During the prehearing conference, counsel for Parents requested a continuance of the hearing. According to the School District, counsel’s reasons for the request were her vacation in January and her unavailability in February, March, and April due to other special education hearings. The School District objected, on the grounds that the IDEA requires a decision be issued within 45 days of the expiration of the 30-day resolution period. The ALJ granted the continuance “[w]ithout justification,” the School District alleges.
In response to the continuance, the School District immediately filed an action in federal district court for a writ of prohibition and a temporary restraining order requiring the state agency to proceed with the initial 45-day timeline. The district court denied the motion and issued a minute order notifying the School District that its case would be dismissed if the School District did not advise the court that it was seeking other relief. The School District amended its complaint, seeking (1) a declaratory judgment that the agency’s practice of granting extensions without a showing of good cause violates the IDEA and federal and state regulations and (2) a permanent injunction against the State granting extensions beyond 45 days in future IDEA hearings. The State, joined by the Parents, moved to dismiss under Federal Rule of Civil Procedure 12(b)(1) for lack of Article III standing and 12(b)(6) for failure to state a claim.

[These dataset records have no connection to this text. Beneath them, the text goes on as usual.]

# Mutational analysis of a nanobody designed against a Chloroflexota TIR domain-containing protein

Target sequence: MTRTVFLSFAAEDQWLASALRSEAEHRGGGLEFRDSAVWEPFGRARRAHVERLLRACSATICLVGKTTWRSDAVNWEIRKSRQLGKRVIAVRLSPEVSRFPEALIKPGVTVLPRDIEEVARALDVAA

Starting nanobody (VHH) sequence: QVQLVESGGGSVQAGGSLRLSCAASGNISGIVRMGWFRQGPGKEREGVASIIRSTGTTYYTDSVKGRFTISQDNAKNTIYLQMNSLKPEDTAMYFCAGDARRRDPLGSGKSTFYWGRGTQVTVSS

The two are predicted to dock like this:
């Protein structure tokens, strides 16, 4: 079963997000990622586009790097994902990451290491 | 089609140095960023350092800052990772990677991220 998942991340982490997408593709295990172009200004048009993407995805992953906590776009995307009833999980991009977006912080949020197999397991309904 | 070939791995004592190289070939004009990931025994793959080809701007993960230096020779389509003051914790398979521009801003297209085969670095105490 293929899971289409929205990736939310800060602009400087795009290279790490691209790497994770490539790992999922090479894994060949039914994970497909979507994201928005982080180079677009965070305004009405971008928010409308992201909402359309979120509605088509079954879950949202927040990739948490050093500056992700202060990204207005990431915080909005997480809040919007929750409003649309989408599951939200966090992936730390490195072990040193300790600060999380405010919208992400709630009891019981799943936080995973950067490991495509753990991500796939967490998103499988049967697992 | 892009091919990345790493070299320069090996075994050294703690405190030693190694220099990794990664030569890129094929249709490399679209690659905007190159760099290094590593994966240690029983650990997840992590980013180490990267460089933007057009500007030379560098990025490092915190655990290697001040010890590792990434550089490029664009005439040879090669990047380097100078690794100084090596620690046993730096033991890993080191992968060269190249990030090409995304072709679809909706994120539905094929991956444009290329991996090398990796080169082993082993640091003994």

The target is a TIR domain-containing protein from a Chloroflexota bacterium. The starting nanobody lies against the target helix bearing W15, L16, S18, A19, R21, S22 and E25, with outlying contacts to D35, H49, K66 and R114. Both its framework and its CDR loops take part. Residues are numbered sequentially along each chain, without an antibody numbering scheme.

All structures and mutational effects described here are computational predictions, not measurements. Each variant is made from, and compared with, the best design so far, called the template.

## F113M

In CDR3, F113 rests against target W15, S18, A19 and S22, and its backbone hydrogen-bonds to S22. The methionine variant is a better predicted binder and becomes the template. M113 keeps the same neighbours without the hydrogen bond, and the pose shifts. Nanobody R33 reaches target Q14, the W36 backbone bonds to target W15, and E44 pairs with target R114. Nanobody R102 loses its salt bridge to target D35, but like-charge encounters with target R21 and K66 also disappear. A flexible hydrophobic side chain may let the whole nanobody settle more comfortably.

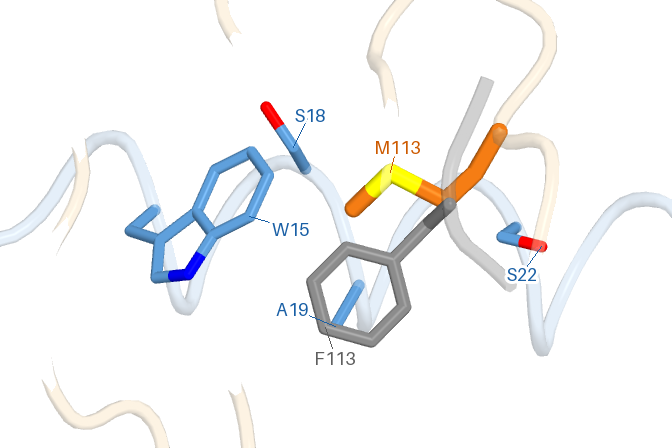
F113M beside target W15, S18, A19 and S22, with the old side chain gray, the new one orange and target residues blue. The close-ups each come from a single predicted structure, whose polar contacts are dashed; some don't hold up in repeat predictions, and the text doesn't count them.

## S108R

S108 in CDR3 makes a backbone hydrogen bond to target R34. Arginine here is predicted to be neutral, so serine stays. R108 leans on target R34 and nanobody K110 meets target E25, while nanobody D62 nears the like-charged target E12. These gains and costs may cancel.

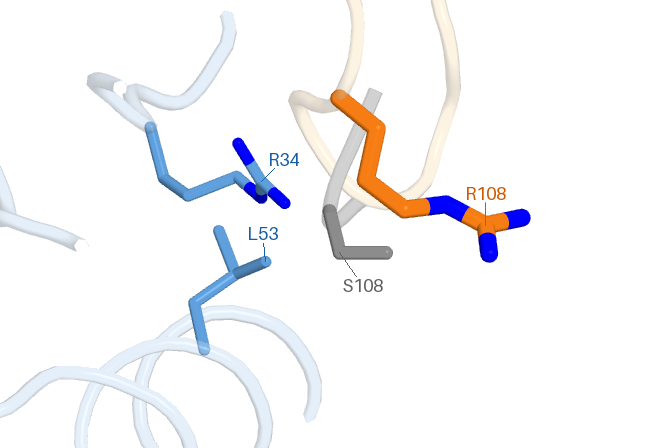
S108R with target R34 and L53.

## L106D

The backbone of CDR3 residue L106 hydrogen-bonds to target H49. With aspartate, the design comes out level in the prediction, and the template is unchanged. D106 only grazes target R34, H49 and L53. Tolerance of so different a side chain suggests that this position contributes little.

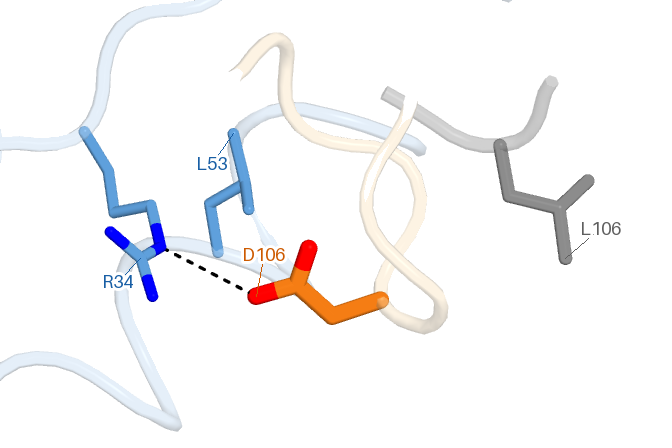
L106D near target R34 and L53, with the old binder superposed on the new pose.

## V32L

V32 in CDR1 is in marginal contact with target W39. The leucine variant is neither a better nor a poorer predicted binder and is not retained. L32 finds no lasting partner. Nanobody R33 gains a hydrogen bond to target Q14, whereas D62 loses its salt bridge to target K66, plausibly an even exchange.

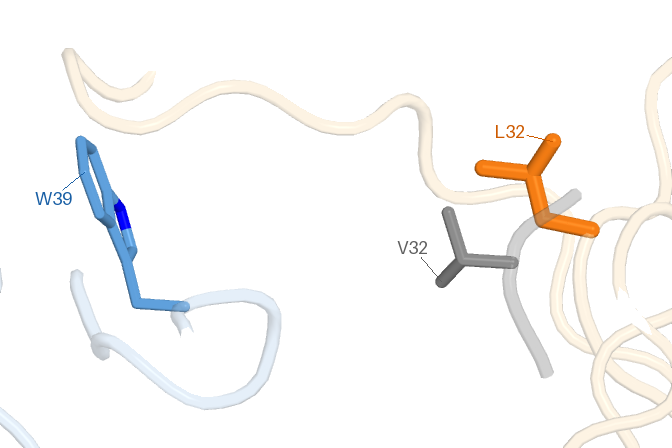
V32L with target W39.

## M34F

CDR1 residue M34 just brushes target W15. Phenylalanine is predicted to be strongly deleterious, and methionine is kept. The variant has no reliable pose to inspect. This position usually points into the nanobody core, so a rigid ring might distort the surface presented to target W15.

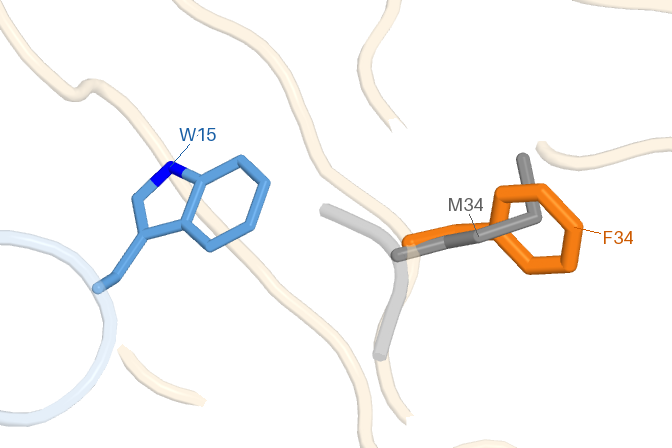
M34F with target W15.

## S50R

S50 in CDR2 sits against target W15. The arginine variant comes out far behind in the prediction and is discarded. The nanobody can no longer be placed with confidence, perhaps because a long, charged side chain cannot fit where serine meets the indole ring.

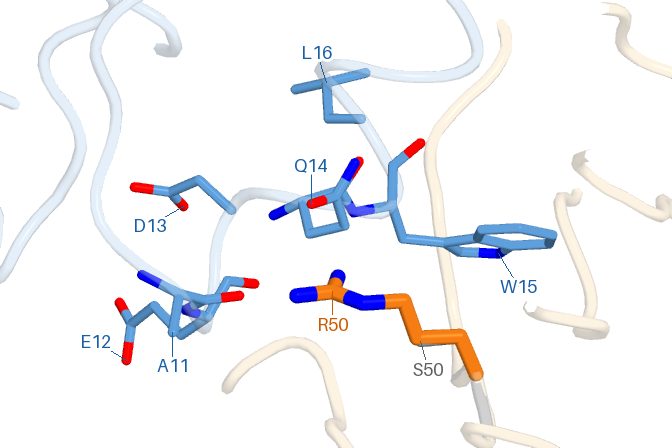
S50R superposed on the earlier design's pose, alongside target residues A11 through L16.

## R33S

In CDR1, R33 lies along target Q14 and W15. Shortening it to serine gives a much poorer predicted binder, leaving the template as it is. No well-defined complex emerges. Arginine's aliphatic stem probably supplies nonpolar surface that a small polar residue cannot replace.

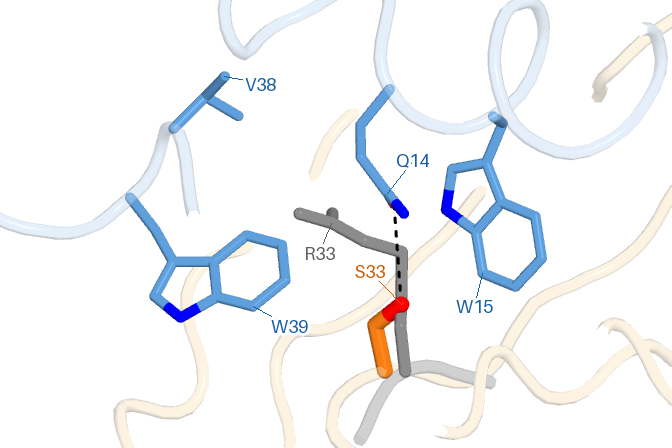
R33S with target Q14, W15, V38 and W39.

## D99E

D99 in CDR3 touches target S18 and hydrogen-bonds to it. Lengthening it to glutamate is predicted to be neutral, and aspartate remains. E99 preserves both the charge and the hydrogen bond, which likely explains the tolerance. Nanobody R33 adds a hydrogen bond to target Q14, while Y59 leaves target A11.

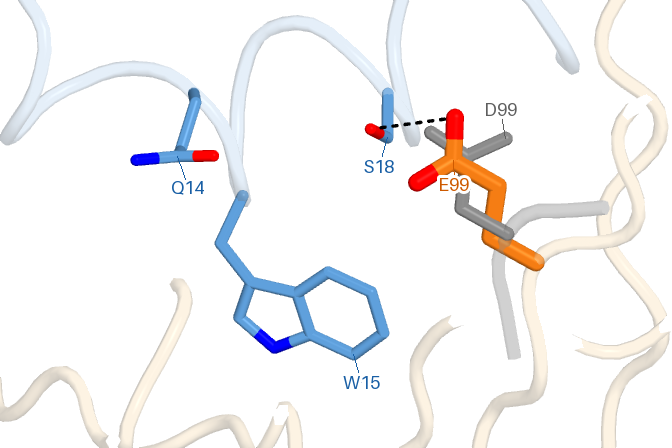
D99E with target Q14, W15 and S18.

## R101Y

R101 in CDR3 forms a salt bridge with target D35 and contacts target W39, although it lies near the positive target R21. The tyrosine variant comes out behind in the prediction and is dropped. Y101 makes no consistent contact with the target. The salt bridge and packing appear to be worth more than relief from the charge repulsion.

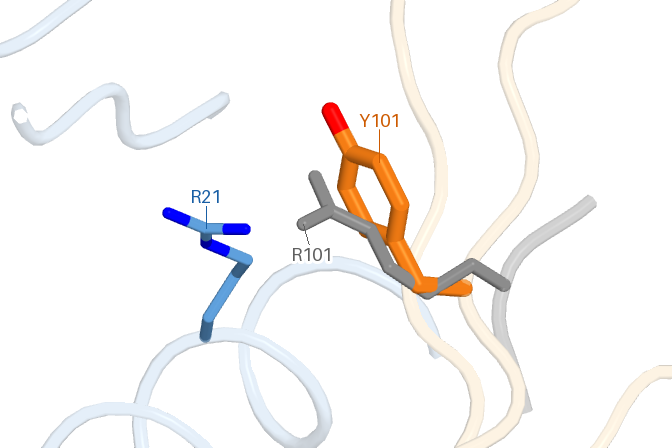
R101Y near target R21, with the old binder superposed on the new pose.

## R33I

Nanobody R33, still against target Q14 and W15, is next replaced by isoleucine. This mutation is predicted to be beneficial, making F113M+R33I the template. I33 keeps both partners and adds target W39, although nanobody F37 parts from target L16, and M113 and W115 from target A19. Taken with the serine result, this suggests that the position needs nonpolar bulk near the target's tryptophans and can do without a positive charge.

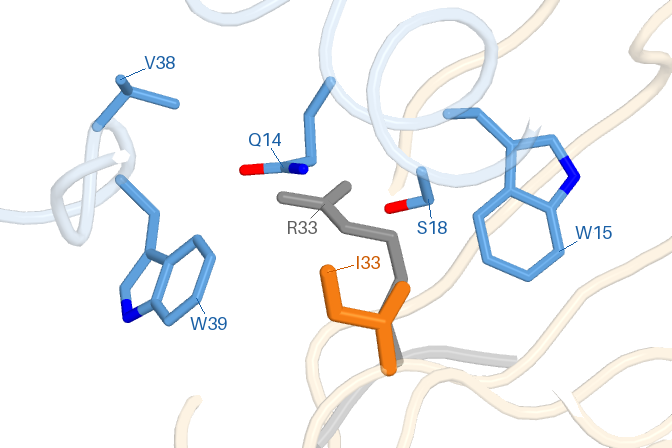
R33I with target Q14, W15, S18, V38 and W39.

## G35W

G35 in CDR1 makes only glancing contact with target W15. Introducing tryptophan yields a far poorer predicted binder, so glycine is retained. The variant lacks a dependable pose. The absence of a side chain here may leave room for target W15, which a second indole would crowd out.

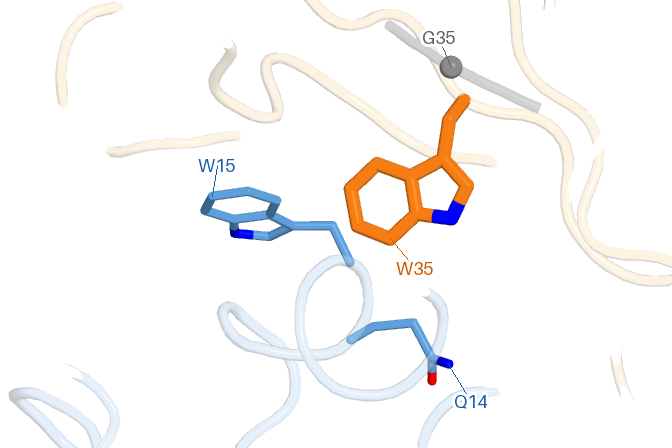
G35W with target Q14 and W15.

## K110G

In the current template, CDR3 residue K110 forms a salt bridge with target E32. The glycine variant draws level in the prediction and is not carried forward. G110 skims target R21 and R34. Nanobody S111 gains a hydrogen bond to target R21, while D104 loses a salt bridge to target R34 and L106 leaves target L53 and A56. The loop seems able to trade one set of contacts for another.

The task of the Court was to determine whether the IDEA conferred upon a school district the right to sue a state agency for its alleged noncompliance with IDEA procedures. The court found that 20 U.S.C.S. § 1415 established a private right of action for disabled children and their parents. It created no private right of action for school boards or other local educational agencies apart from contesting issues raised in the complaint filed by the parents on behalf of their child. According to the Court, a school district had no express or implied private right of civil action under the IDEA to litigate any question aside from the issues raised in the complaint filed by the parents on behalf of their child. The district lacked statutory standing to challenge the State’s compliance with the IDEA’s procedural protections because the district sought to enforce for its own ends the procedural protections intended to safeguard the rights of disabled children and their parents.